In the late nineteenth century, someone had the idea of using that same technique with life insurance policies.  The earliest case we have heard of was in 1893.  Until about thirty years ago, the minimums were very high, so it was reserved for the super-rich.  Now, we can write policies as small as One Hundred Thousand Dollars premium input.


Some Frequently Asked Questions:


FAQ 1:What’s in it for the lender?  Why would they do it? Answer: interest, plain and simple.  It is a large, long-term, secure, simple, low-hassle loan – all the things that lenders seek.  The ultimate repayment comes from a highly rated insurance company, not the client.  The longer the client lives, the more interest the lender will earn.  I$LAND reduces risk and cost for the lender, so the interest rate can be lower.  The lender does not worry about windstorm, termites, client losing his job, etc.


FAQ 2:  What’s in it for the insurance company?  Well, the insurer gets a policy that will be on their books for as long as the client lives.  They don’t have to worry about lapsing (non-payment of premium), and they don’t have to worry about someone replacing their policy.  They take their usual underwriting risk.  I$LAND™ reduces risk for the insurer.


FAQ 3:  What’s in it for the YOU?  You -the client- are the really big winner, by reducing the risk: 1) of death without all the coverage needed; 2) that the client’s estate outgrows coverage, producing one more bad IRS story; 3) that health deteriorates and client becomes uninsurable, or the insurance may become too expensive; 4) of premature taxation on assets sold to buy needed coverage; 5) of opportunity costs – avoided because the client’s capital and lines of credit are preserved intact; 6) of lifestyle changes due to cash flow curtailment.  Instead of large premiums the cost of an I$LAND™ plan is low and affordable. 

You also get 7) estate maximization –estate is immediately much larger, with little outlay;  8) tax-free (not “tax-deferred”) retirement income in the years past the “Zero Point”; and when the client passes away,  9) the net death benefit goes to beneficiaries income tax free.

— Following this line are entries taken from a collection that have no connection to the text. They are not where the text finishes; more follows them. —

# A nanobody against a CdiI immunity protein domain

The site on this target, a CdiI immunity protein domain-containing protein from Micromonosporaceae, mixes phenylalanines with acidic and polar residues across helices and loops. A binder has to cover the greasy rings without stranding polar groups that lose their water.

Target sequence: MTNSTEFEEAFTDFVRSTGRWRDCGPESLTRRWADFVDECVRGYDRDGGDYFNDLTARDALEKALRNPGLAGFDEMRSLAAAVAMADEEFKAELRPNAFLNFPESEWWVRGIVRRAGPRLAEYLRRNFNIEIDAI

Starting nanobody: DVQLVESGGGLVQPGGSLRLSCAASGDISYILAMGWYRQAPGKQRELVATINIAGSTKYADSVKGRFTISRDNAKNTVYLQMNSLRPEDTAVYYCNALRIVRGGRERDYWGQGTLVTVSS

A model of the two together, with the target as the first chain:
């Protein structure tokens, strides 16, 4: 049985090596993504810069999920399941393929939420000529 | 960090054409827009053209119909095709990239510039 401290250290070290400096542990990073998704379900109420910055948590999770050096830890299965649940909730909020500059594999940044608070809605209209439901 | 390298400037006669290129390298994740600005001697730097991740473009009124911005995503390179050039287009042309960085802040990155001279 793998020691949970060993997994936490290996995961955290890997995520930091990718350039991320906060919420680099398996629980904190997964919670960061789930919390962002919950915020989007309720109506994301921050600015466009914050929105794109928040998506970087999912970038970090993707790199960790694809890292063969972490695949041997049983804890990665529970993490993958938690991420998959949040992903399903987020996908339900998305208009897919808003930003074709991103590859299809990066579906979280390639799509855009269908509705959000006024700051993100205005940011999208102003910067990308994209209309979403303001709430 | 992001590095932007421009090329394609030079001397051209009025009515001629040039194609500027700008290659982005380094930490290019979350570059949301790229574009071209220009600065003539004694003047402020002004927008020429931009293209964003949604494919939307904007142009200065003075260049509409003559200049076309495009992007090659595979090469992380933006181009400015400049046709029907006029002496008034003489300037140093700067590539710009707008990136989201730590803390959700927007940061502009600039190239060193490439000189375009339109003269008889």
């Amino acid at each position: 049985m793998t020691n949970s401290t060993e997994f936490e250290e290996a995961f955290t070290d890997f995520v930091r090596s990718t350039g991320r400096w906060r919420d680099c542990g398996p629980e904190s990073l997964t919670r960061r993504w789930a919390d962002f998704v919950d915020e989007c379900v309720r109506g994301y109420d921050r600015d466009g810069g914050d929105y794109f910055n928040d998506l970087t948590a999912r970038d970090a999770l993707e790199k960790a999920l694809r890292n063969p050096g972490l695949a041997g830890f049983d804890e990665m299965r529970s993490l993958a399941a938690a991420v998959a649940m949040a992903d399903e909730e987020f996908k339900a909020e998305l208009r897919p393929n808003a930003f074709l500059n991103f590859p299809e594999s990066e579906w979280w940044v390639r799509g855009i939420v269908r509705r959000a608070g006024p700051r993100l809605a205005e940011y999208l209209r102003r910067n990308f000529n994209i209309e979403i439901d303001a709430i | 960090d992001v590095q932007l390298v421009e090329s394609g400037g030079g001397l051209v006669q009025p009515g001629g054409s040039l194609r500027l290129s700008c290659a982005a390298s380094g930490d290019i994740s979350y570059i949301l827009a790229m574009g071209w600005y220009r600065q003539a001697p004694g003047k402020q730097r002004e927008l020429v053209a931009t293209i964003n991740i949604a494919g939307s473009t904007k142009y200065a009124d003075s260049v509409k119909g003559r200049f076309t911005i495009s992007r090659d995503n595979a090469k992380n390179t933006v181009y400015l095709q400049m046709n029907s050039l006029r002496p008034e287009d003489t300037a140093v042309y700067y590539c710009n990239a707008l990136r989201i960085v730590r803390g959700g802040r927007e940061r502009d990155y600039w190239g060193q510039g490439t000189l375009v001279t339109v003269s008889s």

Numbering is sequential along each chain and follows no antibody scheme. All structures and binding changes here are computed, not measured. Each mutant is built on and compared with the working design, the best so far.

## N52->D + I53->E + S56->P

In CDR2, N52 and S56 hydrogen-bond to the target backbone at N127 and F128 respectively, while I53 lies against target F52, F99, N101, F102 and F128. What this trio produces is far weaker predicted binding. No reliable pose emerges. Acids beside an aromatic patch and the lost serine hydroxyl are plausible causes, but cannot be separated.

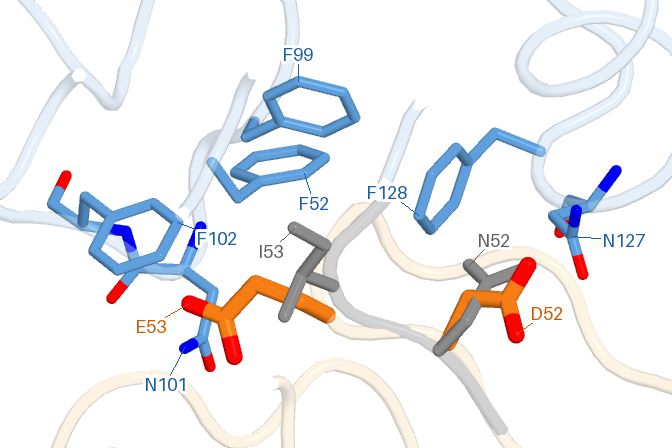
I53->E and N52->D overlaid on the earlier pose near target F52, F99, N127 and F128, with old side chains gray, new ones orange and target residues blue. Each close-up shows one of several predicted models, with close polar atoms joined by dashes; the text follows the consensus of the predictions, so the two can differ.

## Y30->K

I$LAND™, and premium finance generally, works like this:  a lender pays the premium to the insurance company.  The lender’s collateral is the policy and additional collateral posted by the client, such as  a letter of credit or a CD.  If the client dies, the policy repays the loan, and the balance goes to the beneficiaries.   After the “Zero Point”, the Client may withdraw cash from the policy and repay the loan.  The Zero Point is the point in time when the cash value exceeds the loan balance, including accrued interest.

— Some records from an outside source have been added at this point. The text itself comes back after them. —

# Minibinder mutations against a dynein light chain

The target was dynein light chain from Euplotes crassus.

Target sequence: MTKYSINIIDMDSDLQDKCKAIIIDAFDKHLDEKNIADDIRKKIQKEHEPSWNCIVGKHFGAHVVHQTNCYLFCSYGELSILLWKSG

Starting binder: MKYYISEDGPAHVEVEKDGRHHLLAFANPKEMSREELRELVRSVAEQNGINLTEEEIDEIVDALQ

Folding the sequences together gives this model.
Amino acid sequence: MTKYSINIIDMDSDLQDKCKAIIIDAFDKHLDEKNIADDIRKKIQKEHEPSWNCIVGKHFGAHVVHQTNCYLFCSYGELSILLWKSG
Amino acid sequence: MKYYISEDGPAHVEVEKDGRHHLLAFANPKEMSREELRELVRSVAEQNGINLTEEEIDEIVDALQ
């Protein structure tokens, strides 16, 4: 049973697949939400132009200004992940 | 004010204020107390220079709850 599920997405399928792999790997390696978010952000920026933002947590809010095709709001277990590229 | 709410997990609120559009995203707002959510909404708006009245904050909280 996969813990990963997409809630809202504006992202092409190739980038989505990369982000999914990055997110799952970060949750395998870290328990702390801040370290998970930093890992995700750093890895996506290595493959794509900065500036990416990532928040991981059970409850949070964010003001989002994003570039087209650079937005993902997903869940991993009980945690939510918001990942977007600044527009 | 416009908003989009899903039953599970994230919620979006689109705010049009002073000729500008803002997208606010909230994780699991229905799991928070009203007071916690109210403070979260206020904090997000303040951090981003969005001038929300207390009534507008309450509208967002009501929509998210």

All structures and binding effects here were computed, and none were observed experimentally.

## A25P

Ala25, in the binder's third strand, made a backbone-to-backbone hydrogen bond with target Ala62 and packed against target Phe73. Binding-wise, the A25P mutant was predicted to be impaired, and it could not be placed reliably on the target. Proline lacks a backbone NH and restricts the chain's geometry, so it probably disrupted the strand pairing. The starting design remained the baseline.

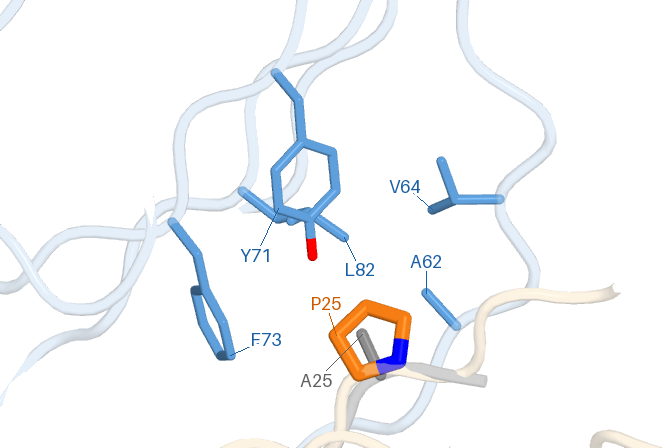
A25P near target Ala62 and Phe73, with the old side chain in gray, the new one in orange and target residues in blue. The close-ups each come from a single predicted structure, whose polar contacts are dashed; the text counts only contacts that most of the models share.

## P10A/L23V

I$LAND™ works the same way you might buy a business.  If you were to buy a business, you would probably have your bank put up the money.  The new business would pay back the loan, and you would still have the business.  I$LAND™ can work the same way for life insurance.


We deal with insurance carriers rated “A” or better, such as A+ or A++.  Our funding affiliates are large, reputable, and backed by major banks and other money sources. 


There is no free lunch, and in all I$LAND™ cases, the client must have some “skin in the game”.  However, in many cases, the only "skin" is the pledge of the policy itself as collateral for the loan.   Although I$LAND is not a “free lunch”, it can be a less expensive lunch.  The premium for the policy is still the same, but you use leverage to pay the premium.


The real engine that allows I$LAND™ to work is this: 

because the loan is so secure, the interest rate can be lower than the rate at which money builds up inside the policy.   And, the money in the policy is building up tax-free, and compounded.


In the final analysis, with I$LAND, everyone wins.  The risk for everyone is lessened.  Therefore, there is economic value for everyone.